#### About this exercise:
Search the records below for "Asp12His among target". Return that line and all remaining lines exactly.

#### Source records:
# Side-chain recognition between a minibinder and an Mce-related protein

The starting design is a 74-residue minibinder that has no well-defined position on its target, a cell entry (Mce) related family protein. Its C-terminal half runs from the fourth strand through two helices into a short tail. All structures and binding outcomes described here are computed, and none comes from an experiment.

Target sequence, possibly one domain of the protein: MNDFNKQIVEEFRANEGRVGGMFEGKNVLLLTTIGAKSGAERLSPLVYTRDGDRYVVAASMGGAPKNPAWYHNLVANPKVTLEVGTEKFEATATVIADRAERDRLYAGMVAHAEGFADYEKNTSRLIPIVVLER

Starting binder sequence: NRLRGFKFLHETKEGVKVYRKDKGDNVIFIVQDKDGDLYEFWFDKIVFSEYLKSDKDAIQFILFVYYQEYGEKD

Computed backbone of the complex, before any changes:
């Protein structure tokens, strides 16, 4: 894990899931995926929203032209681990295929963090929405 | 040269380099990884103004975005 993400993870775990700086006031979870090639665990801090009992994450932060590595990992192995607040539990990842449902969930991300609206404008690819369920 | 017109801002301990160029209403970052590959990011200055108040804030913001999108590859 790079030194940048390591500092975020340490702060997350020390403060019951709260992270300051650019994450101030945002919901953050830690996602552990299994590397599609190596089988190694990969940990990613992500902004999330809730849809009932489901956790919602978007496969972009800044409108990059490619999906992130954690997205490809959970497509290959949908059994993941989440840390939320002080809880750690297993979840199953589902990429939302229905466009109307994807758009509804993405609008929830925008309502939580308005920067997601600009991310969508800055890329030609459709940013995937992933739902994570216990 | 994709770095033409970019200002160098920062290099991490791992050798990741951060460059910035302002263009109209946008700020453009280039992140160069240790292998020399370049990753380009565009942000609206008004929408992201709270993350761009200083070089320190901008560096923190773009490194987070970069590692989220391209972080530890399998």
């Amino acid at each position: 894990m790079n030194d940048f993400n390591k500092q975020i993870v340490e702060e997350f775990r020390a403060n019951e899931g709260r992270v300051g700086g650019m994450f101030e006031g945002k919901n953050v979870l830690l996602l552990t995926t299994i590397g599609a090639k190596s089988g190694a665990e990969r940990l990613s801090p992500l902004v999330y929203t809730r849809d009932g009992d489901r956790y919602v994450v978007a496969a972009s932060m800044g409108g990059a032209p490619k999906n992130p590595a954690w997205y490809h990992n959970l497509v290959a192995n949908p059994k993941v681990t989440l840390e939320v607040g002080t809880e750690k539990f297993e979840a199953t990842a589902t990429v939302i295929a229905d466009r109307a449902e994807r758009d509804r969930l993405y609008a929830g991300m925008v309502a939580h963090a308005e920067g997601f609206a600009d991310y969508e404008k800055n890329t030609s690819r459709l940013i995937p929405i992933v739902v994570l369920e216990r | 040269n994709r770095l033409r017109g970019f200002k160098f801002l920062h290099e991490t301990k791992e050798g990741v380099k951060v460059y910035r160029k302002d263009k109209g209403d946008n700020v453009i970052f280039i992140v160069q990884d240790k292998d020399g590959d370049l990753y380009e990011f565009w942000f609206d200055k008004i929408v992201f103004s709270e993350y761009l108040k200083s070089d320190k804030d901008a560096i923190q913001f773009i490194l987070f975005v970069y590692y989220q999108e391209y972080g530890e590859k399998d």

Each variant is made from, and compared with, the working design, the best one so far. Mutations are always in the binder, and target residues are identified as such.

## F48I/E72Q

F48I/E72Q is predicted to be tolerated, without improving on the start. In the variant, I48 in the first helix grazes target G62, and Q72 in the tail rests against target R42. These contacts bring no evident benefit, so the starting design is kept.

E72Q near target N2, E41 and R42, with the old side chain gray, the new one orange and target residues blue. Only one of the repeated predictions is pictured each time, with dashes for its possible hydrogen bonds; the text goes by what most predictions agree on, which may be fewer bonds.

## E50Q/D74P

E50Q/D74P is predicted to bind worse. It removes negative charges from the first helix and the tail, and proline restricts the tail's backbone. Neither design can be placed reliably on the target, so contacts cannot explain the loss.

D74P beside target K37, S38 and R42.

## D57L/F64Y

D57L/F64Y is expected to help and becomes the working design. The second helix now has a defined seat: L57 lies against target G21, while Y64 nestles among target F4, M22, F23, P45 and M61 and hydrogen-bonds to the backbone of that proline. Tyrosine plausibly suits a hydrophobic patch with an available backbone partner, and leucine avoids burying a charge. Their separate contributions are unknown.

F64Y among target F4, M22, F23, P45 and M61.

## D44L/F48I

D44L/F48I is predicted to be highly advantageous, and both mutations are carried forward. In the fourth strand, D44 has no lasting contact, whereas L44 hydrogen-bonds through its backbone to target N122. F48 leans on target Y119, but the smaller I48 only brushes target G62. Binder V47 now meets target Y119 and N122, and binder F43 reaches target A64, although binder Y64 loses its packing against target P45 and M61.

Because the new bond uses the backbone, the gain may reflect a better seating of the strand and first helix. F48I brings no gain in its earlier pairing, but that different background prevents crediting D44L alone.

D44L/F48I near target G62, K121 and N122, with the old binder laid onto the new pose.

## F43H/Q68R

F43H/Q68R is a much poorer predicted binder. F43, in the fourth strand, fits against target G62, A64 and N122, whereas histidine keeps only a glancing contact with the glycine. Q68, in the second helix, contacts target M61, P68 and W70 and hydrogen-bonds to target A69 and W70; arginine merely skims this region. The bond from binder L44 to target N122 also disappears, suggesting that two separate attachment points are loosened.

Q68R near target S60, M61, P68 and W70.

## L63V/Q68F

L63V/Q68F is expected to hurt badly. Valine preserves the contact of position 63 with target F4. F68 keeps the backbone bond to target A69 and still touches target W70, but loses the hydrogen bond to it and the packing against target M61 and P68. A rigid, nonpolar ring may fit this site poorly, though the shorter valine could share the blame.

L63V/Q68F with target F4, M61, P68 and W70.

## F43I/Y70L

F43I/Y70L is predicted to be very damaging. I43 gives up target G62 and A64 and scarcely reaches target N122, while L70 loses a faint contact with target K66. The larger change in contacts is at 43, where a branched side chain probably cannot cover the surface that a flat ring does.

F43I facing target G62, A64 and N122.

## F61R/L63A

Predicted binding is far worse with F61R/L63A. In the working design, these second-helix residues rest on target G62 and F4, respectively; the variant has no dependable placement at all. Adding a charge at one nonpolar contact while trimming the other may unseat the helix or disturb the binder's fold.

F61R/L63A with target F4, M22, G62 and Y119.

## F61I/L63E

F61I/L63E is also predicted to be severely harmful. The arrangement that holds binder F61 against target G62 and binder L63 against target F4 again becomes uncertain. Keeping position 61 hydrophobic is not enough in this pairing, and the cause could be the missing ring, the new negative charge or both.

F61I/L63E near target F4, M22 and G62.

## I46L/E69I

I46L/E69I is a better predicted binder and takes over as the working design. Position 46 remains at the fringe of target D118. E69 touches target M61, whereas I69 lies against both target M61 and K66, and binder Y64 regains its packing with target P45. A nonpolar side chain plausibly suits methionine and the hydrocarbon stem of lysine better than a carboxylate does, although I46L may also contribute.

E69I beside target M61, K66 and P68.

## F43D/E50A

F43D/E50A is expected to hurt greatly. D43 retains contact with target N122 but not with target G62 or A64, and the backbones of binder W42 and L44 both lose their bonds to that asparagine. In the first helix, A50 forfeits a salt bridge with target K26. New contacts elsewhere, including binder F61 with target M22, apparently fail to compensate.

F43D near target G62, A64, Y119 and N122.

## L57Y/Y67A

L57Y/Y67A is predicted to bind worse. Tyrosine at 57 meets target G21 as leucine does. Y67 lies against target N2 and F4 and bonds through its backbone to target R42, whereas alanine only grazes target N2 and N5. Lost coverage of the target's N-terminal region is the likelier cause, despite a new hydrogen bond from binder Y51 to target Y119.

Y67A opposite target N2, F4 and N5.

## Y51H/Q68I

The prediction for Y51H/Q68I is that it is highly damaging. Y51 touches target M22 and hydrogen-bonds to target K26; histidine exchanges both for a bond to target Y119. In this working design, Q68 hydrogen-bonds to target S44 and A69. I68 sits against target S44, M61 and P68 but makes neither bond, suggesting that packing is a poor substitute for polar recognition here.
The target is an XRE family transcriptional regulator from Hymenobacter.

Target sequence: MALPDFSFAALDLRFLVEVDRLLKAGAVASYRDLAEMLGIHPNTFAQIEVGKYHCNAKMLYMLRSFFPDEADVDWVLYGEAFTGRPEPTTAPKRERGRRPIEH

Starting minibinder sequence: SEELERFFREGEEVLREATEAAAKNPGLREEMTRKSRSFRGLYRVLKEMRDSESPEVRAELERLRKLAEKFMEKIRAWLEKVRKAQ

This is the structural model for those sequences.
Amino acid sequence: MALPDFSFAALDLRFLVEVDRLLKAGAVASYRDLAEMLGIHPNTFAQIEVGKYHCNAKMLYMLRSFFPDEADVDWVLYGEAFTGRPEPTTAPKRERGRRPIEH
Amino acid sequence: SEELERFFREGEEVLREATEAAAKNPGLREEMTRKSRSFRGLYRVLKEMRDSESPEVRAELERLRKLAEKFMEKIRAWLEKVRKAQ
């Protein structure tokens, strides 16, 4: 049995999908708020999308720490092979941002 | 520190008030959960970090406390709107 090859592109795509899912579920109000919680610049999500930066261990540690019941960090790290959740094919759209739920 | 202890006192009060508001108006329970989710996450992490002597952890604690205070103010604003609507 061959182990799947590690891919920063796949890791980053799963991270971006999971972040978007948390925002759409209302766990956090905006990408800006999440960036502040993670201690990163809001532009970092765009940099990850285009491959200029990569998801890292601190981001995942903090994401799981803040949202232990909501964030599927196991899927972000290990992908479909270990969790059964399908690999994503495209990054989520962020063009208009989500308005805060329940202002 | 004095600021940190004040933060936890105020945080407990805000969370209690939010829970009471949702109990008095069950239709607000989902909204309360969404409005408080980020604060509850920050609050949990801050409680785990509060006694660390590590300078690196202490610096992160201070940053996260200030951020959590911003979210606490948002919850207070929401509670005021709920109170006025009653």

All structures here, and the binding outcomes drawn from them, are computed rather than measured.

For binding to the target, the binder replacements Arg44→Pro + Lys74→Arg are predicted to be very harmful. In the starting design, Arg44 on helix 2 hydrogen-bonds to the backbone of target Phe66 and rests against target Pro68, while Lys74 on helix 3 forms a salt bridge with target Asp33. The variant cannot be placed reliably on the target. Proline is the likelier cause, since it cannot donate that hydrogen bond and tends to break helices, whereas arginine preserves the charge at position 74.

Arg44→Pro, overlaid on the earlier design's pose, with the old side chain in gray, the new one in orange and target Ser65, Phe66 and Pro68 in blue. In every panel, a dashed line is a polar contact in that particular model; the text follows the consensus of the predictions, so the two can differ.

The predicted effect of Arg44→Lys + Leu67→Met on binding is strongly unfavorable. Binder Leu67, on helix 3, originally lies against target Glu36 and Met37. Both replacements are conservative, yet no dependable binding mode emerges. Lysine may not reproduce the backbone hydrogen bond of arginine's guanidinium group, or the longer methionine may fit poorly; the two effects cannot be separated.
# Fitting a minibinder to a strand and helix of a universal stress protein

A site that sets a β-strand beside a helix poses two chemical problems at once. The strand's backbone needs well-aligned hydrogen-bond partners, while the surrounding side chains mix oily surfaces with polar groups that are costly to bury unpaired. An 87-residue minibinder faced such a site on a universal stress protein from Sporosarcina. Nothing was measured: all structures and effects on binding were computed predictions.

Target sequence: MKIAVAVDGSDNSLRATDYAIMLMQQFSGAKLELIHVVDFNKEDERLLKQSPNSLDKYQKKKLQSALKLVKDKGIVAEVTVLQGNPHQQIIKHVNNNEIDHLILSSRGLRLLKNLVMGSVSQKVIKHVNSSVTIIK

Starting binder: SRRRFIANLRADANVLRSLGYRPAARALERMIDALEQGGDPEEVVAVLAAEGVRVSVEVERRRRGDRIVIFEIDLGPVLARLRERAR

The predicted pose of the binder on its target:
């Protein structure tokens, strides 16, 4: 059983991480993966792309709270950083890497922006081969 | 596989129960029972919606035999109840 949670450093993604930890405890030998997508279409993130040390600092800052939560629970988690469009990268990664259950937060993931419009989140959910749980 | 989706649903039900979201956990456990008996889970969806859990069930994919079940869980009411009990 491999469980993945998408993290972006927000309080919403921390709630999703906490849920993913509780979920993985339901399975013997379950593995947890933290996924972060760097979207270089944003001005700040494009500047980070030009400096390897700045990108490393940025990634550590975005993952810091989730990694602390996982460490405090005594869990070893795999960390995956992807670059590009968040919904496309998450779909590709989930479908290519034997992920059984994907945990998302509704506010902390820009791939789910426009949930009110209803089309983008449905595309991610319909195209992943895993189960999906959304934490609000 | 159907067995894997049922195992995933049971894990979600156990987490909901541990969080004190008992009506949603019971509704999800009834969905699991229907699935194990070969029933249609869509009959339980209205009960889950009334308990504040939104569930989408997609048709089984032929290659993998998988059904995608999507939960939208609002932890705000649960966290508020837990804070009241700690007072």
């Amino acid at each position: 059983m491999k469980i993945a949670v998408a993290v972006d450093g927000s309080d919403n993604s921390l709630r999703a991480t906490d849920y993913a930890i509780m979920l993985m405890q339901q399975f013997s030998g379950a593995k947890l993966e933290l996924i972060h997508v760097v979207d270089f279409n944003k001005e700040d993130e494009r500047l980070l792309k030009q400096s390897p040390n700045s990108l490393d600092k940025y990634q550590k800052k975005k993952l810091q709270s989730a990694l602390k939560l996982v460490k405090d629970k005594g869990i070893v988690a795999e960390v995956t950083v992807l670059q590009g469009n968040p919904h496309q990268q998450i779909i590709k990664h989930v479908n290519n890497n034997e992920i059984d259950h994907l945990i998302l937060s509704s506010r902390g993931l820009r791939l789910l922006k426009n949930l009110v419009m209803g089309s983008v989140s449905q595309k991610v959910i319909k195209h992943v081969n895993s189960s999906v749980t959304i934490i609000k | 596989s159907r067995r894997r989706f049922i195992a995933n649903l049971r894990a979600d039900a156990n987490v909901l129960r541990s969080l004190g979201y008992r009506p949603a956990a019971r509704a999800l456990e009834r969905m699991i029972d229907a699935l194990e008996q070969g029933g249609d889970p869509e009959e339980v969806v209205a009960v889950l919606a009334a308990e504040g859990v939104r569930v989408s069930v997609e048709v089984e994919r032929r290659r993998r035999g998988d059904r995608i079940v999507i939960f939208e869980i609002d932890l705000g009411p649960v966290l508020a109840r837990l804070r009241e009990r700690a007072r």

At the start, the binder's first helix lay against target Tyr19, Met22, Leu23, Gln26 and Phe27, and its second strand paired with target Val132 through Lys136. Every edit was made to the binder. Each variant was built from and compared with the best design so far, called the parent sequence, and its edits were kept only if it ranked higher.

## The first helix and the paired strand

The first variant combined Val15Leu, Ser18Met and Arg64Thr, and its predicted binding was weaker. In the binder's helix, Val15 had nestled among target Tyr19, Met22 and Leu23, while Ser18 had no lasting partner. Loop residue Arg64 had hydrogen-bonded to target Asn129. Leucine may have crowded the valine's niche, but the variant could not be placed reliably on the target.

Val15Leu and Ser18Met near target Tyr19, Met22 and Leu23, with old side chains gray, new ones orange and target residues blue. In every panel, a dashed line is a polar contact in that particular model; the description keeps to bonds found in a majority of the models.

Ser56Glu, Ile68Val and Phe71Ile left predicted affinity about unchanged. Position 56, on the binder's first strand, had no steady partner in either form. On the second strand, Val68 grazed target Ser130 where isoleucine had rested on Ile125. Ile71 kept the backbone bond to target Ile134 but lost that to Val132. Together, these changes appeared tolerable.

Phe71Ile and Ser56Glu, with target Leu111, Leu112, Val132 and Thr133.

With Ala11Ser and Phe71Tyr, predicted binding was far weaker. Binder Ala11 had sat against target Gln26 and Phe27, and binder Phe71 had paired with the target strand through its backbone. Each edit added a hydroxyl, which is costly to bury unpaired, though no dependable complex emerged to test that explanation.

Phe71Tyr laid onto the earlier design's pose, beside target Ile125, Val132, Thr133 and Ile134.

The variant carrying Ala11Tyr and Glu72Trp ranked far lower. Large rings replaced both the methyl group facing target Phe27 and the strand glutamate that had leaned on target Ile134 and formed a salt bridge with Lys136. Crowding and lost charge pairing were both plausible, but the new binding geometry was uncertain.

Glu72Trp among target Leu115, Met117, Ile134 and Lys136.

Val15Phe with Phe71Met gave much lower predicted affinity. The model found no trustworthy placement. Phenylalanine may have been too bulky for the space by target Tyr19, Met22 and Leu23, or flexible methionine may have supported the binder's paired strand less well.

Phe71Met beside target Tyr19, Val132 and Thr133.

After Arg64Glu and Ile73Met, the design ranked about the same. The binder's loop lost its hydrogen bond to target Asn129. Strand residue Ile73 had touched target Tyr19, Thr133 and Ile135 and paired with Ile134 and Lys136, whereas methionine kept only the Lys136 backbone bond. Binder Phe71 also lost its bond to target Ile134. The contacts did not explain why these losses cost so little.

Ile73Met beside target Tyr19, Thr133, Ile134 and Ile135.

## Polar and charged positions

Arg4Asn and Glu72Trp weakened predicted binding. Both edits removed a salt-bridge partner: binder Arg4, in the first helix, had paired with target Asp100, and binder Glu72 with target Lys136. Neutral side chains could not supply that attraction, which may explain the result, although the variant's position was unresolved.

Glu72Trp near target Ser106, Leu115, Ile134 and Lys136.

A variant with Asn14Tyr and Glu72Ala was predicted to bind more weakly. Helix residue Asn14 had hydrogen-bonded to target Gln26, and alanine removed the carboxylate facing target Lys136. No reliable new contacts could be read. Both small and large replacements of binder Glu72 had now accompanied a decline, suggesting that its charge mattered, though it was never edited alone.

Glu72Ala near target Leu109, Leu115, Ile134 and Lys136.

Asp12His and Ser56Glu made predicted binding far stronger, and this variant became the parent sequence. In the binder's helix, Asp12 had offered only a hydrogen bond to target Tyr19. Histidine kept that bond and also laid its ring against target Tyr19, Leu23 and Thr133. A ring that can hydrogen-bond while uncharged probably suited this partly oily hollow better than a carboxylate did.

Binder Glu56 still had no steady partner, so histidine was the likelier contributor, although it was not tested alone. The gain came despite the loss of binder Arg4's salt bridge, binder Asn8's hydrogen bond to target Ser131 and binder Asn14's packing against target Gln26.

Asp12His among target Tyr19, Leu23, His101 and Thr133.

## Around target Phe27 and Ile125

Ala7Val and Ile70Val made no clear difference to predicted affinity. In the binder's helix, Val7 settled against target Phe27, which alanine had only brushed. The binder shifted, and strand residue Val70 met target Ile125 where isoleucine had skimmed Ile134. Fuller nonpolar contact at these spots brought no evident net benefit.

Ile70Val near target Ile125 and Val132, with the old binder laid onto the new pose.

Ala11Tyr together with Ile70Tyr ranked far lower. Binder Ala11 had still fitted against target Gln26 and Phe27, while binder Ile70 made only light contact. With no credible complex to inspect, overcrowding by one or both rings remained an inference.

#### Solved exercise:
Asp12His among target Tyr19, Leu23, His101 and Thr133.

## Around target Phe27 and Ile125

Ala7Val and Ile70Val made no clear difference to predicted affinity. In the binder's helix, Val7 settled against target Phe27, which alanine had only brushed. The binder shifted, and strand residue Val70 met target Ile125 where isoleucine had skimmed Ile134. Fuller nonpolar contact at these spots brought no evident net benefit.

Ile70Val near target Ile125 and Val132, with the old binder laid onto the new pose.

Ala11Tyr together with Ile70Tyr ranked far lower. Binder Ala11 had still fitted against target Gln26 and Phe27, while binder Ile70 made only light contact. With no credible complex to inspect, overcrowding by one or both rings remained an inference.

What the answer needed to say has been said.